Of the lines listed below, return exactly those that run from the line containing "All structures and binding" through the line containing "A: Yes, sharply, and", both included.

Segment Start: RECORDS FOR THIS EXERCISE

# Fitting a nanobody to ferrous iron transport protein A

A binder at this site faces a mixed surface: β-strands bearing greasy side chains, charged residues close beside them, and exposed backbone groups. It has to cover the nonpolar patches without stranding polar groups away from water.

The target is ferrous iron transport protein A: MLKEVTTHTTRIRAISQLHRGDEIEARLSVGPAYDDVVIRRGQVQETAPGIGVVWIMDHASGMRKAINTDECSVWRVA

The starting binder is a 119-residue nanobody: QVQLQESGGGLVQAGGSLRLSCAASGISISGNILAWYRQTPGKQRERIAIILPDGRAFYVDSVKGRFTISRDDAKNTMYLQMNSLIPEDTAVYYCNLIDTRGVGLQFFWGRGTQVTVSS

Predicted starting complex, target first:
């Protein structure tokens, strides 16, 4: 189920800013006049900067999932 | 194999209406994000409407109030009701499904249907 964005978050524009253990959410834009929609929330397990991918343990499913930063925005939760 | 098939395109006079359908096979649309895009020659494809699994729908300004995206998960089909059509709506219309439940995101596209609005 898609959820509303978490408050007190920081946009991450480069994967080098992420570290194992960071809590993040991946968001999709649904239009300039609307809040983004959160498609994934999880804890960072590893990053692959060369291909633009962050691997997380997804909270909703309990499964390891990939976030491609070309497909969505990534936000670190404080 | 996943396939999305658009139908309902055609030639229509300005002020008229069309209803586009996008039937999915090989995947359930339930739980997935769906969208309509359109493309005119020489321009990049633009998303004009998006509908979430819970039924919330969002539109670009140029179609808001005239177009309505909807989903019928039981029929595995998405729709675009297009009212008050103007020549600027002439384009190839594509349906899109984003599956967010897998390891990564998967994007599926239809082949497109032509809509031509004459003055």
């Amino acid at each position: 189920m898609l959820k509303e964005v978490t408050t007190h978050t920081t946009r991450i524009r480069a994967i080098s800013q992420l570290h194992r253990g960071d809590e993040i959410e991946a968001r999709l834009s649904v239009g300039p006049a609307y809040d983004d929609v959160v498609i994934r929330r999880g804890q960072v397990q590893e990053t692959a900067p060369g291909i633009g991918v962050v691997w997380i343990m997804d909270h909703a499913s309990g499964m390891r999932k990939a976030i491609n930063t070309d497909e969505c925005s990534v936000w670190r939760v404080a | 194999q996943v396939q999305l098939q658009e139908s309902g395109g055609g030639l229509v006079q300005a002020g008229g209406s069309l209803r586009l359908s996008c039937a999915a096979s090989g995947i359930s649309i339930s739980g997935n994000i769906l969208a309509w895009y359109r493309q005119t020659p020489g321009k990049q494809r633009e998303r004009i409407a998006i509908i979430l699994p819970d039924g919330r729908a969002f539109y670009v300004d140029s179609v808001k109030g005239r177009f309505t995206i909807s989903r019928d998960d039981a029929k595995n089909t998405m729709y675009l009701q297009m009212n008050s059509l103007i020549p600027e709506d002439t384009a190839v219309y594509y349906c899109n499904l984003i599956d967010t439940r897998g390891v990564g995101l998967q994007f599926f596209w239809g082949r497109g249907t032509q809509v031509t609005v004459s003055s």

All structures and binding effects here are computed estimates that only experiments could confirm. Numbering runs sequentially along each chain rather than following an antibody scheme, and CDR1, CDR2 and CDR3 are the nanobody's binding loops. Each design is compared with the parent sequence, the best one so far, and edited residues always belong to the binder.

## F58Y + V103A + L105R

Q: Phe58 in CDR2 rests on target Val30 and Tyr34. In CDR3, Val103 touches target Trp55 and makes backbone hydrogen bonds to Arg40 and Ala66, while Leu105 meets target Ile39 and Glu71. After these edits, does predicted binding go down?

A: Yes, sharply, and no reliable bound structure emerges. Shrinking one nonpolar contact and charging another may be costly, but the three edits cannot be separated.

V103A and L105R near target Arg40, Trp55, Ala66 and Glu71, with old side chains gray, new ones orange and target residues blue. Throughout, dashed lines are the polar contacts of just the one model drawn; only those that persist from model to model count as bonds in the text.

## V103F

Segment End: RECORDS FOR THIS EXERCISE
Segment Start: RECORDS FOR THIS EXERCISE

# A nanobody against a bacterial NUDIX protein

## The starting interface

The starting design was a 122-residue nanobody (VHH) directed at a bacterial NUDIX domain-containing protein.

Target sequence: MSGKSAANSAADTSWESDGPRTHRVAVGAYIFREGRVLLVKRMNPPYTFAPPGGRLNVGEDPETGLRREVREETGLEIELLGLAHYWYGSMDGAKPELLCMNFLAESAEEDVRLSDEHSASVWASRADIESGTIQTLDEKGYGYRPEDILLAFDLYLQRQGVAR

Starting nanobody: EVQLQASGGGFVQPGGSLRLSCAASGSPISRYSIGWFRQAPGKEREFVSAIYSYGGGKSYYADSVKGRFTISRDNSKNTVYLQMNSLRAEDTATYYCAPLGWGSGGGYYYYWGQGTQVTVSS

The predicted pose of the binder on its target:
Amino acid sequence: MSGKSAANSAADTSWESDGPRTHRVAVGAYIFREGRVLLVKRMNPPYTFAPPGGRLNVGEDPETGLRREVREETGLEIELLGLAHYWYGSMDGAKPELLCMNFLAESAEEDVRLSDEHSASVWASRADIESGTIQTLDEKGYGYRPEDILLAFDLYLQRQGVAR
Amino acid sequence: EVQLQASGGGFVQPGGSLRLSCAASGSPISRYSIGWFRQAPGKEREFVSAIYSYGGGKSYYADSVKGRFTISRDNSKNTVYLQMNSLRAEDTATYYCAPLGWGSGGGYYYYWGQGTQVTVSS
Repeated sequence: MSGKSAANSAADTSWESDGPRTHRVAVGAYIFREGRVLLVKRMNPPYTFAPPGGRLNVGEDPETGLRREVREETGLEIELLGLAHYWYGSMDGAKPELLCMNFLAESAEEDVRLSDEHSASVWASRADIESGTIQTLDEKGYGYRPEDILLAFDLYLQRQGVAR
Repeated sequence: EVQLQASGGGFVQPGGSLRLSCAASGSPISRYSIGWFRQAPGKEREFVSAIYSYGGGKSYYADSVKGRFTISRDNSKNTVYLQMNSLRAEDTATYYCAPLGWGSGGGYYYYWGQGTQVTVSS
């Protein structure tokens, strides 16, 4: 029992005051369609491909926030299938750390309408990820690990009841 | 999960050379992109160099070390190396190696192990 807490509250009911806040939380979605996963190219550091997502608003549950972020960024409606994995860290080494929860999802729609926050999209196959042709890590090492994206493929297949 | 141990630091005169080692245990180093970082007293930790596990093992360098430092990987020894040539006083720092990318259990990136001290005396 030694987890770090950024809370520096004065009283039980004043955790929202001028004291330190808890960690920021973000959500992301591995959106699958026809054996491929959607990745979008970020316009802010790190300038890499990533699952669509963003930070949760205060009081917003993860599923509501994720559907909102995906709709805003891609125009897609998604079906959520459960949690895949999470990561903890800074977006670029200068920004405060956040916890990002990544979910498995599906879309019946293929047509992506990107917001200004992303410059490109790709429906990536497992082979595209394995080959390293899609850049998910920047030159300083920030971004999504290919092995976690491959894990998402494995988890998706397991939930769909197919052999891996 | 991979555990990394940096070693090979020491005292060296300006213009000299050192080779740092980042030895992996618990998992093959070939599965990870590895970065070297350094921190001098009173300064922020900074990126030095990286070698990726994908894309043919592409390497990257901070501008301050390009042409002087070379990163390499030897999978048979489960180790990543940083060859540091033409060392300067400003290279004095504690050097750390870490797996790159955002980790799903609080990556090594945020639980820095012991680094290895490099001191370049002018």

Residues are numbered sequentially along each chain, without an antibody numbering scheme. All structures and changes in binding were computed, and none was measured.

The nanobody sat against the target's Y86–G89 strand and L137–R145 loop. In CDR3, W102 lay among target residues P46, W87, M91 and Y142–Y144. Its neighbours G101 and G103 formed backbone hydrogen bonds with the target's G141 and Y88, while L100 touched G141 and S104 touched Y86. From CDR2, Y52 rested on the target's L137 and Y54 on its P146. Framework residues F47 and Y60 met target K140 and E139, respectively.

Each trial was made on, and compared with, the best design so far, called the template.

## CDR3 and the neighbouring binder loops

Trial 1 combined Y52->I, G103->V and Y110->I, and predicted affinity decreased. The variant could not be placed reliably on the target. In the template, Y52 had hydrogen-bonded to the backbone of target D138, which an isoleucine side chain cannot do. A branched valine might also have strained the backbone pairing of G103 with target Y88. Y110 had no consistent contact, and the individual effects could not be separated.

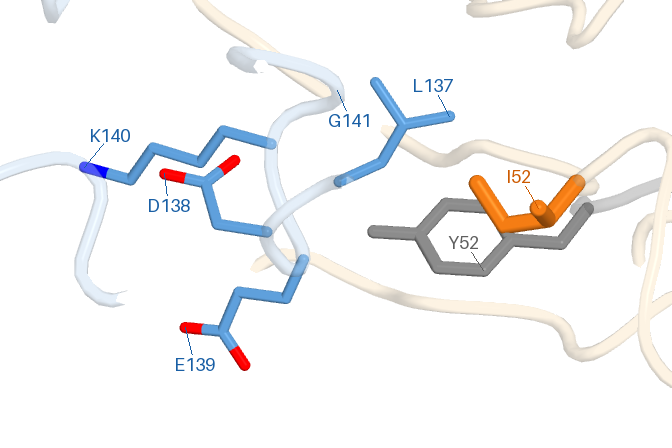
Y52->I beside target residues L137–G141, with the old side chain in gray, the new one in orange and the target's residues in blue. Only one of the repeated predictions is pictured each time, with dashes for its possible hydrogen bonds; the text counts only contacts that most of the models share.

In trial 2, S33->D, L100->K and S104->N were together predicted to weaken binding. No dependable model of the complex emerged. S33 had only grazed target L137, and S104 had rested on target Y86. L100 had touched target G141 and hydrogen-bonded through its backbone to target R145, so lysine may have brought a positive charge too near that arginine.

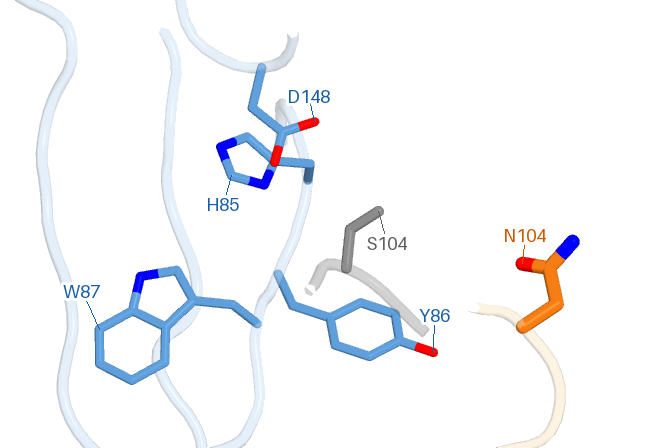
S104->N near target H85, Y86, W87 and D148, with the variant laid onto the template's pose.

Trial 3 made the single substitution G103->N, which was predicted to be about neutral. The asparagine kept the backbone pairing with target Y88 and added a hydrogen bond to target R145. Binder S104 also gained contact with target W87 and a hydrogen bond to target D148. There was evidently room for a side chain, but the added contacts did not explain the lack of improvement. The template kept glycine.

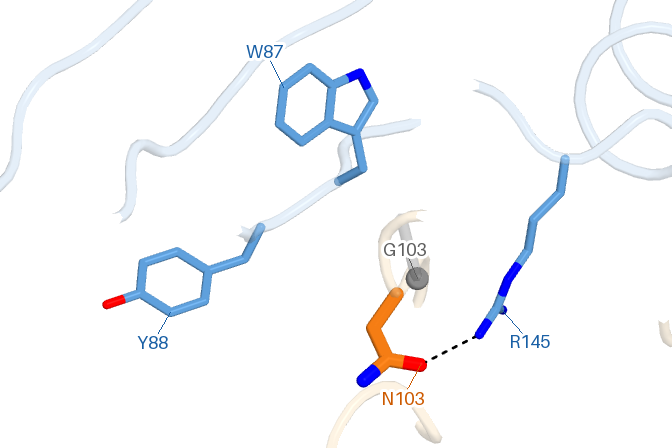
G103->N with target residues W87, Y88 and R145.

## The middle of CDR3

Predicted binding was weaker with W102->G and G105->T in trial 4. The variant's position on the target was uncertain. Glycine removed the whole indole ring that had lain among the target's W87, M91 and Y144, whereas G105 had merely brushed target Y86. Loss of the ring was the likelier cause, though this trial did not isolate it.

Segment End: RECORDS FOR THIS EXERCISE

_RESULT_
All structures and binding effects here are computed estimates that only experiments could confirm. Numbering runs sequentially along each chain rather than following an antibody scheme, and CDR1, CDR2 and CDR3 are the nanobody's binding loops. Each design is compared with the parent sequence, the best one so far, and edited residues always belong to the binder.

## F58Y + V103A + L105R

Q: Phe58 in CDR2 rests on target Val30 and Tyr34. In CDR3, Val103 touches target Trp55 and makes backbone hydrogen bonds to Arg40 and Ala66, while Leu105 meets target Ile39 and Glu71. After these edits, does predicted binding go down?

A: Yes, sharply, and no reliable bound structure emerges. Shrinking one nonpolar contact and charging another may be costly, but the three edits cannot be separated.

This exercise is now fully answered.